刘卿落这才款款走上前来,拜见了曲氏和裴氏。
“阿娘……阿不,将军夫人,老夫人……还有李大姑娘……”
刘卿珠一副泫然欲泣的模样望着李卿落三人。
李卿落和裴老夫人同时闭了闭眼,简直没眼看。
她们又不是男子,她又做出这副样子来,难不成她们还会心软?
曲氏:“珠儿……你,你既然已经去了允王府,就好好伺候殿下,过好你往后的日子吧!”
皇后:“瞧瞧。毕竟是自幼养在身边的,这份亲情又何尝不是同血缘一般,岂是轻易说能割舍就割舍的了?”
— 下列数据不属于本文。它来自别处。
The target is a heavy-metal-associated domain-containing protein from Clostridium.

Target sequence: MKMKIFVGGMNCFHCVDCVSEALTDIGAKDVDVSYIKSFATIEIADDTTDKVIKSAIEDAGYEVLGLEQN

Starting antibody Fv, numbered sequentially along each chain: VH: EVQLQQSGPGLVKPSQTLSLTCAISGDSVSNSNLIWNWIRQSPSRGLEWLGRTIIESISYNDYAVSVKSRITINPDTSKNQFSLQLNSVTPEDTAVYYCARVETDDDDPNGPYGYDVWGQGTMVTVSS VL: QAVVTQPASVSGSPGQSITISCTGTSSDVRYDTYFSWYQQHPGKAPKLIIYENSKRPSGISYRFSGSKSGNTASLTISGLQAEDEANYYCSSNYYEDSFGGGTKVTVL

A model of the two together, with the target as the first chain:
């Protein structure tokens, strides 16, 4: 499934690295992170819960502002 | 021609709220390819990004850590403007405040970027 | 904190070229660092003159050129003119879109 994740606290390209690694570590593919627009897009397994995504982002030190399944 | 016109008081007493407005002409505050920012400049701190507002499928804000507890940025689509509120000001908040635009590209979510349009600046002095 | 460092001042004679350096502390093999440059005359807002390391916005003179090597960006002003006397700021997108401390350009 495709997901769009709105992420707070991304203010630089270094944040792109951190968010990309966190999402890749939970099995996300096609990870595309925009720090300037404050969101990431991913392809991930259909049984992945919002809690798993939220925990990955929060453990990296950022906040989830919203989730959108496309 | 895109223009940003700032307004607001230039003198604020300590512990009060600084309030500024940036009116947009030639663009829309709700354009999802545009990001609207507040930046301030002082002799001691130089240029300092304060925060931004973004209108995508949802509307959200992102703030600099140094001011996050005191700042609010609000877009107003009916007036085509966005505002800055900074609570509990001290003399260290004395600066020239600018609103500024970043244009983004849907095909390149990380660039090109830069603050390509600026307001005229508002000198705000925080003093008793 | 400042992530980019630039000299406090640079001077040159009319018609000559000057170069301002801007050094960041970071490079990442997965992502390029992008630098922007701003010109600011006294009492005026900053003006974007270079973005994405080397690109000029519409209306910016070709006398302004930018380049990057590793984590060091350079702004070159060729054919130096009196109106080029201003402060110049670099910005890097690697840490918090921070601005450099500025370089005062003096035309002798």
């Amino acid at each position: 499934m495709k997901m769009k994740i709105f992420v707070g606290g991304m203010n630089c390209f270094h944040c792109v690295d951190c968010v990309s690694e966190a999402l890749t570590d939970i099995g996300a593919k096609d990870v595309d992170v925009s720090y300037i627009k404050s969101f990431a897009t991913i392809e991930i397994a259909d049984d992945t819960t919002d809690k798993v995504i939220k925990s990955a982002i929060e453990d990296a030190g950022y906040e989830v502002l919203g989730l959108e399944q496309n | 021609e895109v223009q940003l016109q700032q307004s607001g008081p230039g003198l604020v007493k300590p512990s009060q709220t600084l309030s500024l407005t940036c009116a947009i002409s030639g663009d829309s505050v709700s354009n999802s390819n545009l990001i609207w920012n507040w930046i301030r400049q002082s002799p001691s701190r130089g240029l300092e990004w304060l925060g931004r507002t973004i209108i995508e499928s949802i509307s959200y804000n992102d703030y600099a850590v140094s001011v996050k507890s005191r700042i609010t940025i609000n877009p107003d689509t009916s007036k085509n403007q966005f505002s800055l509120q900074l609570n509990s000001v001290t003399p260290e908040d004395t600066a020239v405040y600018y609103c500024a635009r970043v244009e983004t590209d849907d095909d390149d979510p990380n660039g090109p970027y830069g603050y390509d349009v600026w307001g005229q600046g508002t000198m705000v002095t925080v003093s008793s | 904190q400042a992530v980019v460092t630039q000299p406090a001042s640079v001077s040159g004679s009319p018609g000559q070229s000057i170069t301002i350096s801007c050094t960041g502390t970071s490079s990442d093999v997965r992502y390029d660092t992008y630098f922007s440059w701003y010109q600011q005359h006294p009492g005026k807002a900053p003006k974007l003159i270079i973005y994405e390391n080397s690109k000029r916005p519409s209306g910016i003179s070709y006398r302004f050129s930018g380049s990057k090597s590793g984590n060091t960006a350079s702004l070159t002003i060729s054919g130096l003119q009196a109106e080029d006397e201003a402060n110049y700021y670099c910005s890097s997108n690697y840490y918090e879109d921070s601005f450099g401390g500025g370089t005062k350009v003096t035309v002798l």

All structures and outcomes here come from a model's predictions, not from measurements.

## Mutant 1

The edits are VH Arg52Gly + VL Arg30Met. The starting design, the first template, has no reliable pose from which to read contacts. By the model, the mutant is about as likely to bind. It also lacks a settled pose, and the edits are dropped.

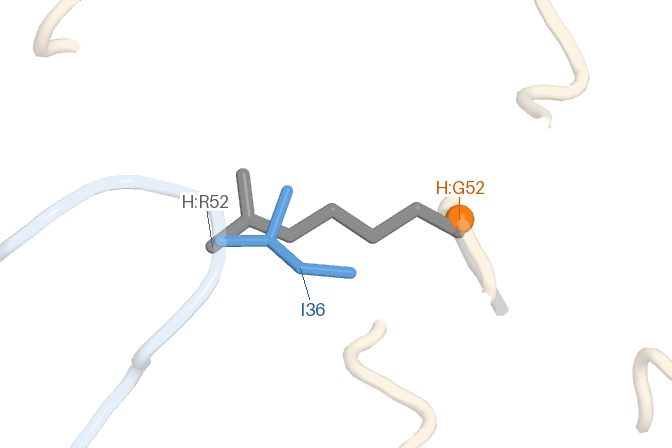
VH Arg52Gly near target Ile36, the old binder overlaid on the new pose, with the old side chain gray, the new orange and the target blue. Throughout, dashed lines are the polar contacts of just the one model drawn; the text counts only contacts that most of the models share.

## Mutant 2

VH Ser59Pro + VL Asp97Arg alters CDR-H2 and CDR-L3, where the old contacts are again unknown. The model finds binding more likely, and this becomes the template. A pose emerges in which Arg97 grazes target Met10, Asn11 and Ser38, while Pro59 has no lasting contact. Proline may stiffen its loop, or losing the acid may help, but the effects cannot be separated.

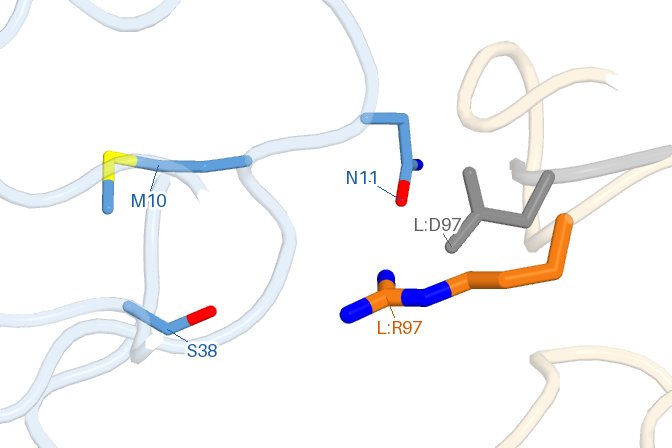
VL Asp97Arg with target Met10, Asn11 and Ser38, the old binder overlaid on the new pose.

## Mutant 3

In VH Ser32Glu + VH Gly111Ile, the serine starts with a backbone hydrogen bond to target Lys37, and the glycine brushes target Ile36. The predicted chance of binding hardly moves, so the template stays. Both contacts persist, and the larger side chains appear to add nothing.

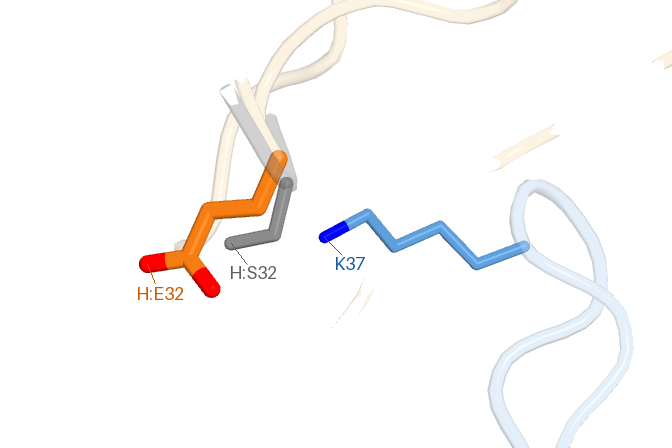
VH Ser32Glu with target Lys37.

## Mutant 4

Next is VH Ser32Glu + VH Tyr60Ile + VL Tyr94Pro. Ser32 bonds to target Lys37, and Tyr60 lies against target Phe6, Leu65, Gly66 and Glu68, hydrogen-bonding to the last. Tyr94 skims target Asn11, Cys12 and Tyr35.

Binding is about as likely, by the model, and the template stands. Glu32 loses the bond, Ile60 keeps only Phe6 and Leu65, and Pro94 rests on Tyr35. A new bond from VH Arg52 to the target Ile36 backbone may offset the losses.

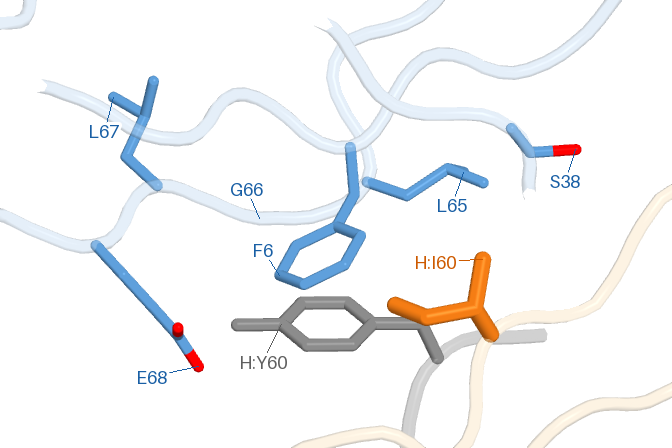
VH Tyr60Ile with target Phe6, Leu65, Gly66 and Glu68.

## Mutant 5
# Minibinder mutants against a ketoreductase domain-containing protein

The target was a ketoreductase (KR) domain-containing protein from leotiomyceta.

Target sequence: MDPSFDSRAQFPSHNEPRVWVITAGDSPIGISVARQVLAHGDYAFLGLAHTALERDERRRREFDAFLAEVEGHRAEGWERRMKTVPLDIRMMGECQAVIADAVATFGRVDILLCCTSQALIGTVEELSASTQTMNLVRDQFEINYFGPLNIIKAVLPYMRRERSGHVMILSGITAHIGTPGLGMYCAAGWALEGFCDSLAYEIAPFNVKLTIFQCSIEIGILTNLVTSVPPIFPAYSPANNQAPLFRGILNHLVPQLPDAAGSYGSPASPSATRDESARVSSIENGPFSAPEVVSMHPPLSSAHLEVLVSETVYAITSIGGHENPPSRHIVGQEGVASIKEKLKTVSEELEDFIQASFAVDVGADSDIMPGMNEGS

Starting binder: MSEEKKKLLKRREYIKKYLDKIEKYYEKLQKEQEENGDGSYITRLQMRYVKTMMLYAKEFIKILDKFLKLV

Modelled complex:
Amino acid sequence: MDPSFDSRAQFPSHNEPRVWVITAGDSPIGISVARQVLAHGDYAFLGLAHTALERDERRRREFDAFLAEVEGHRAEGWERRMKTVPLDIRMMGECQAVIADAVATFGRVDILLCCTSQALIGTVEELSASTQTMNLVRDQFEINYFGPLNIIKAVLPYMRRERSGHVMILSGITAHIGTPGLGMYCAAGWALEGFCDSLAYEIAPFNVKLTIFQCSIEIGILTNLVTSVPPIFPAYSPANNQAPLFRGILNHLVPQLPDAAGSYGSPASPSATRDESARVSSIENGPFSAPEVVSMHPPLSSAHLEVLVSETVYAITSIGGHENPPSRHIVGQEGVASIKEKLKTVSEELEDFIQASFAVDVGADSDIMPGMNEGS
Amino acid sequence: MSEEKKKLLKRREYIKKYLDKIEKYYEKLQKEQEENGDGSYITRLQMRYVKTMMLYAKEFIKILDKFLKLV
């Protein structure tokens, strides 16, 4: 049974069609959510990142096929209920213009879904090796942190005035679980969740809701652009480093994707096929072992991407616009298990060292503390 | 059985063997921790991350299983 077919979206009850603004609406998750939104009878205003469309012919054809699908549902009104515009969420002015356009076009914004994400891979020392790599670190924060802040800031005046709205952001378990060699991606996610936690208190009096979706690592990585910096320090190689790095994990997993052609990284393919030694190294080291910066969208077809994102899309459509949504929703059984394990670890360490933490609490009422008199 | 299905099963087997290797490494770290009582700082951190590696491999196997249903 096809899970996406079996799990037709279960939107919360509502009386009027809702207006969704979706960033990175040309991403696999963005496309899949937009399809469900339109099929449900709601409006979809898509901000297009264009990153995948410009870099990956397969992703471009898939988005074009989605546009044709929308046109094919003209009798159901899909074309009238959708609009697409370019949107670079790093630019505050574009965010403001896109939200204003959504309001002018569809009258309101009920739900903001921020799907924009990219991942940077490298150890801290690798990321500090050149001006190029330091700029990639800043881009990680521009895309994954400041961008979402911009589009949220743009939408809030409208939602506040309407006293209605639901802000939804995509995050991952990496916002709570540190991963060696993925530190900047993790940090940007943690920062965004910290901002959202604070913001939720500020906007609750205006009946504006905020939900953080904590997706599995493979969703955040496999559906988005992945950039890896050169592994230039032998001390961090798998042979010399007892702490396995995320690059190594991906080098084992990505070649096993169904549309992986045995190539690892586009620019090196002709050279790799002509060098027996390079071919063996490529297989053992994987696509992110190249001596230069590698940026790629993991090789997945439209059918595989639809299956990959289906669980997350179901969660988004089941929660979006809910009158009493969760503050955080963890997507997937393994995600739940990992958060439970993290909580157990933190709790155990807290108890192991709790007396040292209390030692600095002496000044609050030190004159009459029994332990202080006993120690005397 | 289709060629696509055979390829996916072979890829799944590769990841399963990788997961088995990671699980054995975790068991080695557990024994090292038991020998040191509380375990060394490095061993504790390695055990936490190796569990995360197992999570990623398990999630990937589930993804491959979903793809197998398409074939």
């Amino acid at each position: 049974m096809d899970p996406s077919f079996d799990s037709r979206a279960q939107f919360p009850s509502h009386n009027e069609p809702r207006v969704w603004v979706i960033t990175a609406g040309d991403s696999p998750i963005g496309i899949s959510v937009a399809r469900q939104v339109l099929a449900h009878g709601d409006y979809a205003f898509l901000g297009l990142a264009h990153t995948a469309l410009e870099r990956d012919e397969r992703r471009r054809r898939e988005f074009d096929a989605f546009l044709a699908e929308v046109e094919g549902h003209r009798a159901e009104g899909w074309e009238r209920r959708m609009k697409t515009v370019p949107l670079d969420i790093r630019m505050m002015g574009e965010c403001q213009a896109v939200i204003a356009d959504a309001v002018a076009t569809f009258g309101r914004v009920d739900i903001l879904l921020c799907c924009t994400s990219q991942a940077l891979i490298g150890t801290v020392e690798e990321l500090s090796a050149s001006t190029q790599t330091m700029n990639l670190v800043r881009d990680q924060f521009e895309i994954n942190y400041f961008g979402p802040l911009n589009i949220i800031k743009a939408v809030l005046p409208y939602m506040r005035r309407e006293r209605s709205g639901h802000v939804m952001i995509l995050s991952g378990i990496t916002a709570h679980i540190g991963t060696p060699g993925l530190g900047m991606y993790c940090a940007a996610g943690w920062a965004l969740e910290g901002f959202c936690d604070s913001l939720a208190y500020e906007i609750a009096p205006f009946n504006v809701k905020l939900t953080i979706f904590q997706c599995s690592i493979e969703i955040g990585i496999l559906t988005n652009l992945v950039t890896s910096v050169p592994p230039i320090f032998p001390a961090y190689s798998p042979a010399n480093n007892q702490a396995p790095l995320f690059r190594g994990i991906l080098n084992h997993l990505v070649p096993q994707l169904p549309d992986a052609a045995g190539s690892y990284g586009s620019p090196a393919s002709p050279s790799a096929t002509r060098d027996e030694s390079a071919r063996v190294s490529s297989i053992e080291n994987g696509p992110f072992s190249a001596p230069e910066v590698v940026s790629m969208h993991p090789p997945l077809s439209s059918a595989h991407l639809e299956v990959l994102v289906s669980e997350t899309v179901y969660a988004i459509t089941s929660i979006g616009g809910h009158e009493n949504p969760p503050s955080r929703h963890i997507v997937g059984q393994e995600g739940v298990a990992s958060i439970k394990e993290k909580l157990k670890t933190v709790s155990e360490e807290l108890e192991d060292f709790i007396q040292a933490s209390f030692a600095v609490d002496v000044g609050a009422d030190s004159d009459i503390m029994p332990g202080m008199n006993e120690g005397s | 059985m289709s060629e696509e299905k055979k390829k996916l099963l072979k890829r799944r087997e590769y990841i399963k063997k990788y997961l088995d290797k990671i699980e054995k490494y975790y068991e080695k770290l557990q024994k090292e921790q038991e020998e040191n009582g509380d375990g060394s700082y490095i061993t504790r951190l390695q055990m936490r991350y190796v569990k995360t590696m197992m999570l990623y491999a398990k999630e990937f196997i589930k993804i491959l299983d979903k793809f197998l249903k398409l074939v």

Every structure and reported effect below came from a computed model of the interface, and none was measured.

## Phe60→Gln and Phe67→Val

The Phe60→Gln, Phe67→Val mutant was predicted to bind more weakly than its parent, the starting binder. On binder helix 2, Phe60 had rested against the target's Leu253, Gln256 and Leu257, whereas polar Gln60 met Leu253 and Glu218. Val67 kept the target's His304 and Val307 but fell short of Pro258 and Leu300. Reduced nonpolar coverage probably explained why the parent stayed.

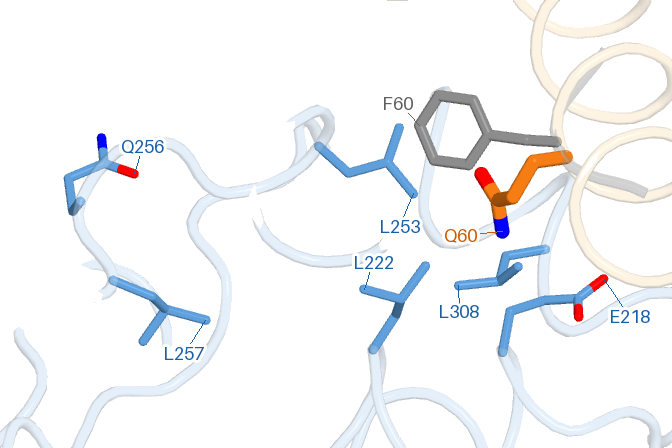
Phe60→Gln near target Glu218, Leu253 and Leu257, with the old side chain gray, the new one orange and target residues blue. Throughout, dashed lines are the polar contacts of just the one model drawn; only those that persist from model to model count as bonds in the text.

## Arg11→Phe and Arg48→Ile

裴老夫人转身弯腰:“不知娘娘今日将此孽女和臣妇祖孙三人都叫来,究竟是为何意?”
皇后:“陛下曾言,修身齐家治国平天下。”
“我们大梁边疆国土,曾有幸出过你们裴家,后来李家等保家卫国的英雄将军们。”
“若没有你们,又何来陛下安心治国?所以,是你们替陛下平了天下,定了国。你们作为将军,自然都是大有功劳的。”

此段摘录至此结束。